1. Values are what you think that are important. They are the qualities that are intrinsically desirable to us. When our values being met, we feel satisfied and harmonious. Our values influence the goals and choices that we make. Our values direct our Perceptions and thus our actions. If someone values "stability", he/she will constantly evaluate a situation whether it causes stability or instability.

2. Beliefs are what you think that are real. This guides our Meaning-Making System. It gives meaning to what is perceived. One can find something interesting, but another one can perceive it as annoying. Thus it affects our Reactions and Expectations.

3. Rules are what you think that are right or wrong. Rules connect some of our values to our actions. If we think something is important, we will non-consciously set some rules to make the value being valued by us and by others. Our rules make our actions and behaviours consistent, but they might also limit us to change or choosing other options of action.

All our Filters (Beliefs, Values & Rules) are just what we think. It can be real or far from reality.

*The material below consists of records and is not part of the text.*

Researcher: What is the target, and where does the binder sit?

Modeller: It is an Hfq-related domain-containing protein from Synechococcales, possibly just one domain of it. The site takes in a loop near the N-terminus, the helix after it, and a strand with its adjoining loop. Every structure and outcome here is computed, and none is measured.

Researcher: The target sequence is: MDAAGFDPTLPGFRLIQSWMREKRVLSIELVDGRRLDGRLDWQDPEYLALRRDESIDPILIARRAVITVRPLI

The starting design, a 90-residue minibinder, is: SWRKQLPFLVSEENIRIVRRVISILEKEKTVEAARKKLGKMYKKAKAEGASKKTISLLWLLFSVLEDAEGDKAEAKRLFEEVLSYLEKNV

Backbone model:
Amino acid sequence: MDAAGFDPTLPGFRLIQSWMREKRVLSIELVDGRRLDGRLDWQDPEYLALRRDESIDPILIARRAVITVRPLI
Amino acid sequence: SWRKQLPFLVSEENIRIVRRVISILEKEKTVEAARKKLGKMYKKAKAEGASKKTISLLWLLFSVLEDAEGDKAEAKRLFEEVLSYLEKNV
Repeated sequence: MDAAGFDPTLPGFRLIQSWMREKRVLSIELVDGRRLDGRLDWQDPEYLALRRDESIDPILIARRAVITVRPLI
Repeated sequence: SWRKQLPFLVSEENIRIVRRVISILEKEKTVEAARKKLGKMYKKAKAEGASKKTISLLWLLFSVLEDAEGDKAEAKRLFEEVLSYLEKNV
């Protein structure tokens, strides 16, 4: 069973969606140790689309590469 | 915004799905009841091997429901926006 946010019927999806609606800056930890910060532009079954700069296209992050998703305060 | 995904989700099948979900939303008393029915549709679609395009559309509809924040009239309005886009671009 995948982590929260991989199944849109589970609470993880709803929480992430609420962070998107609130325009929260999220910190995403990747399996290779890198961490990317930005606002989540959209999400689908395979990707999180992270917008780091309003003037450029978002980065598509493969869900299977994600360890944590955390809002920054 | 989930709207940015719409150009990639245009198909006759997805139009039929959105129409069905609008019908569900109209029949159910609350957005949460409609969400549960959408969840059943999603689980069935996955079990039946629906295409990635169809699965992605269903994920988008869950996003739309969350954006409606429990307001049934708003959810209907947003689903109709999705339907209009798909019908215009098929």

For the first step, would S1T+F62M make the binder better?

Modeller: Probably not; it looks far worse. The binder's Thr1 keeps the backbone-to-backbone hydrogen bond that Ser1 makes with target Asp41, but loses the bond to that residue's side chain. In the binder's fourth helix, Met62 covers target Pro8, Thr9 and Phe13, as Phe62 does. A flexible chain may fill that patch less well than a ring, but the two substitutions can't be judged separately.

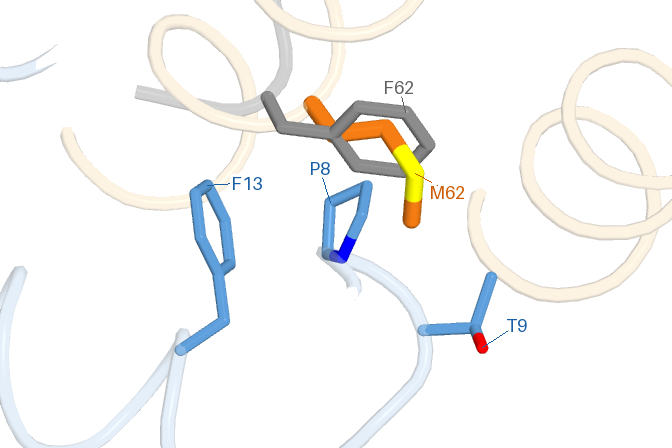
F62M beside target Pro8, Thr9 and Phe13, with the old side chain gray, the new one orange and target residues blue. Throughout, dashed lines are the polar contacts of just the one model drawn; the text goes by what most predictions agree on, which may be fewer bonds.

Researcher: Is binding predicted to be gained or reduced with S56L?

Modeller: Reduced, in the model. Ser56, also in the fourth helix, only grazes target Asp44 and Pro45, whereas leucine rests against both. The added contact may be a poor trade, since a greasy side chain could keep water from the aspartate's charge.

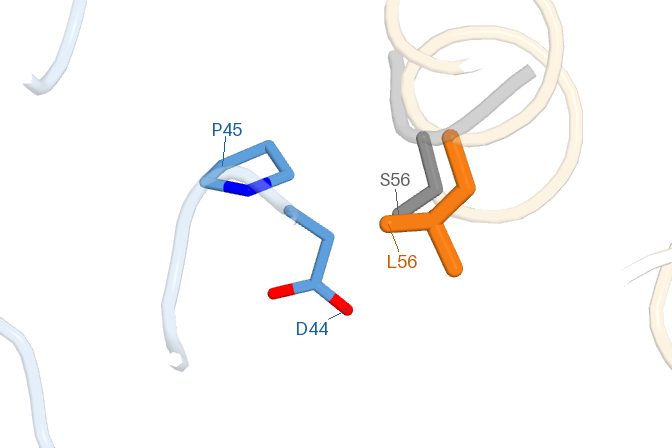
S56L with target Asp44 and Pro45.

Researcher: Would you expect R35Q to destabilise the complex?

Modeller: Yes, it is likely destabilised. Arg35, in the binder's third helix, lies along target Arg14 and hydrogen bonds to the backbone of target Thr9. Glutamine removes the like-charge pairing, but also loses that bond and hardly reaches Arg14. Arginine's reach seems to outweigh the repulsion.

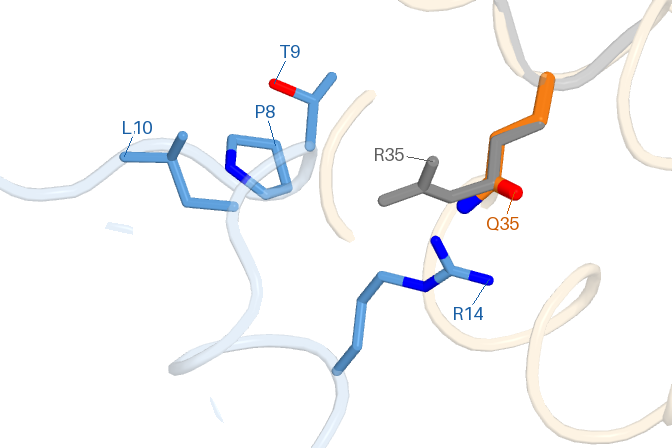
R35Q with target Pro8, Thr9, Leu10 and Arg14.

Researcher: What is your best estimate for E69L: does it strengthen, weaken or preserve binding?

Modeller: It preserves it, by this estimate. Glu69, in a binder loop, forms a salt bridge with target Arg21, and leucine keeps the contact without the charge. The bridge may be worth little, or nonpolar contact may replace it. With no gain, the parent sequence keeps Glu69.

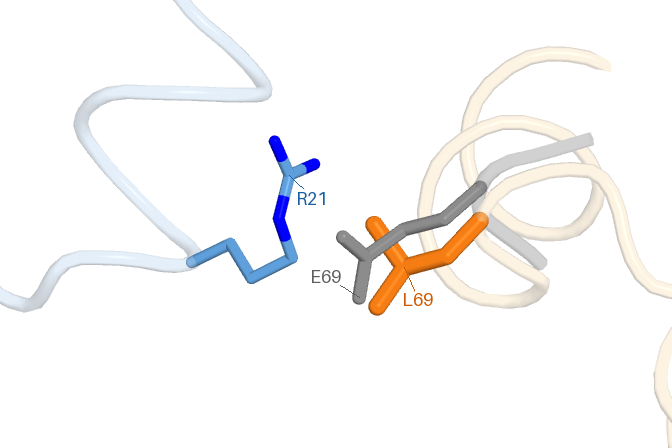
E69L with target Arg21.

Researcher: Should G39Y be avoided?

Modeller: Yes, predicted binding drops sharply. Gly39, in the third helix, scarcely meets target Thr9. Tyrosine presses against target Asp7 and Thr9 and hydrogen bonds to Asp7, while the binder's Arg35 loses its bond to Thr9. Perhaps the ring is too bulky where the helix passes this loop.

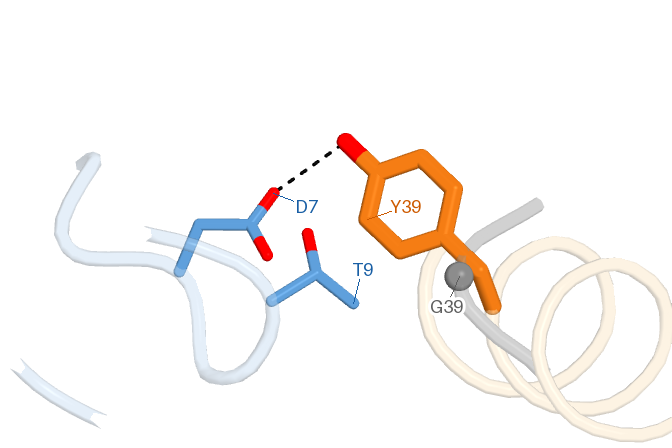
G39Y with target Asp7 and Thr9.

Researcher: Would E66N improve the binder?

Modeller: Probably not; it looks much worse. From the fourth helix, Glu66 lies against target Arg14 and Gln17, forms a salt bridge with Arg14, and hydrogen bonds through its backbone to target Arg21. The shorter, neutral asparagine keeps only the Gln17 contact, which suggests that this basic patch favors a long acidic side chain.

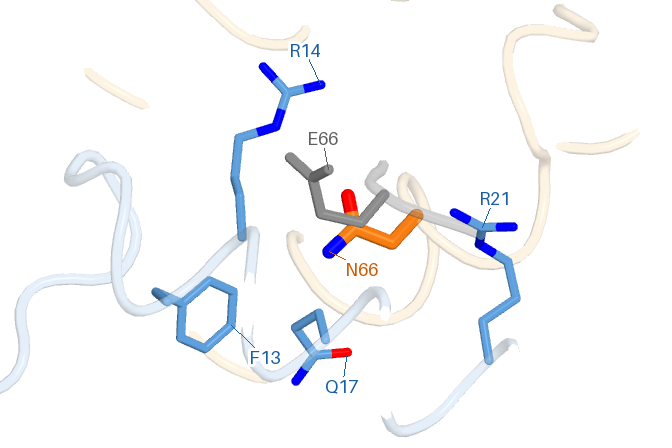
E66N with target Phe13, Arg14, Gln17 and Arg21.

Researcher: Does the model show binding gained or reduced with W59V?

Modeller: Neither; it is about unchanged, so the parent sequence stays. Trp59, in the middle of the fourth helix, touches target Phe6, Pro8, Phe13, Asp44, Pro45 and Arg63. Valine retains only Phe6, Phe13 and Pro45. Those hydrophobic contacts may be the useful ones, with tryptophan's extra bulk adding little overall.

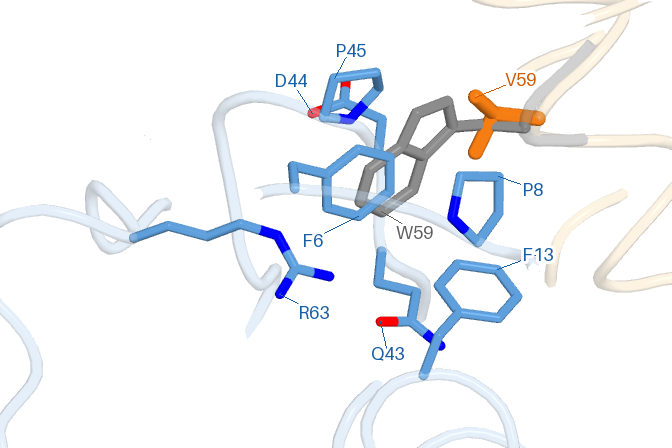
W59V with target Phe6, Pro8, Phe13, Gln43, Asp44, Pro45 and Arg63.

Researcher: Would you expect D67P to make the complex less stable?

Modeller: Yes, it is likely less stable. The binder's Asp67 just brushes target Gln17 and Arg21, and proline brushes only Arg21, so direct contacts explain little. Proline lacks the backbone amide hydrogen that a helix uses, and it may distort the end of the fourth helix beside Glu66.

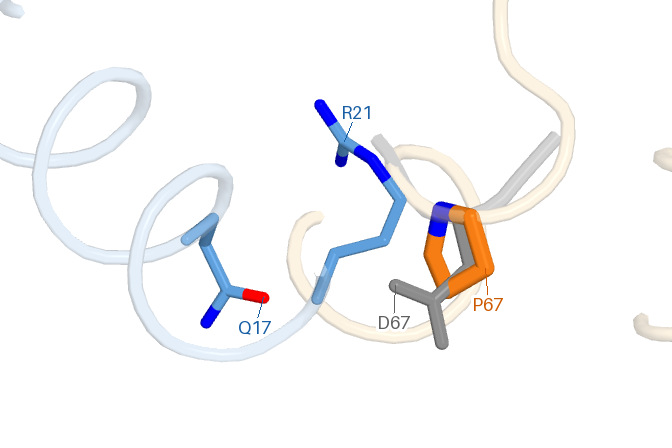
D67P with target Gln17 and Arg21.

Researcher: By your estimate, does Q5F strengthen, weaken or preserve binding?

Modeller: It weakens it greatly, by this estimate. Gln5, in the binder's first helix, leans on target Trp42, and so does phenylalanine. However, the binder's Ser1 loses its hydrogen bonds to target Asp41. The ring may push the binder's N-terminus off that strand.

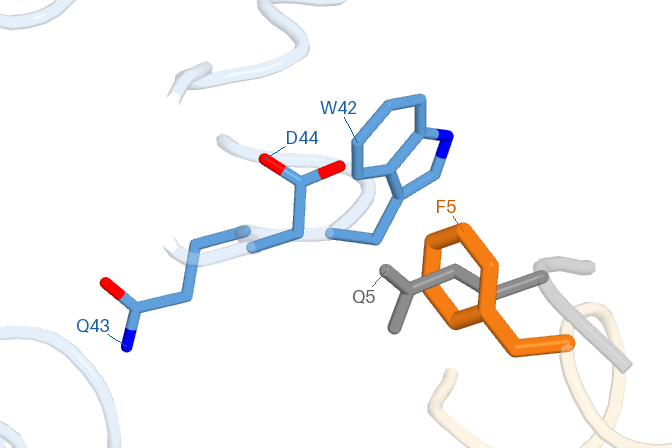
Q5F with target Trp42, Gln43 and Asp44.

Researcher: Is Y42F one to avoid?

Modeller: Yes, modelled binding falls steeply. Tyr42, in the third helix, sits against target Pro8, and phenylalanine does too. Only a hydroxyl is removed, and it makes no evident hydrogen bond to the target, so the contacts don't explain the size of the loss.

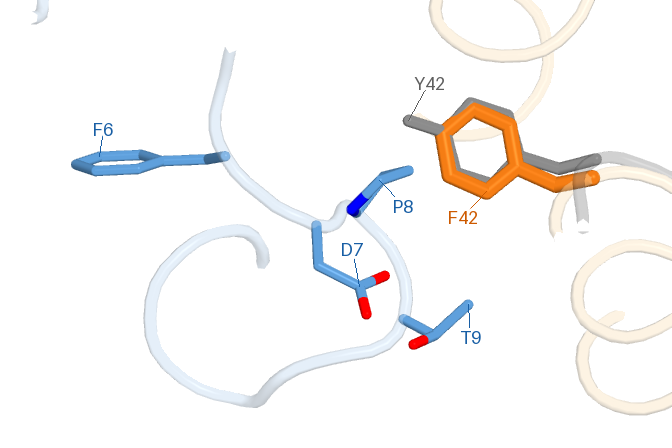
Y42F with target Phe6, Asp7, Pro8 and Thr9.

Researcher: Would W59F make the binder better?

Our filters can be conscious or non-conscious to us. Most of our filters are non-conscious. We do not know their existence but they affect us. So discovering your filters are one of the most important kinds of Self-Awareness.

Our Filters create discrepancies between our maps and the reality through 3 fundamental mechanisms, Deletion, Distortion and Generalization.

1. Deletion is the process of we selectively focus on part(s) of the experience and excluding others. The world is too complicated. Deletion reduces the world to make us capable of handling.

We might delete part of the outside information Content, e.g. we focus only on someone's out of style dressing, while ignoring what he is talking. We might also delete part of the Context, e.g. we focus only on someone's tone of speech. Furthermore, we can even delete most of the Outside World, e.g. you sink into your inside world to think of something important while forgetting everything outside.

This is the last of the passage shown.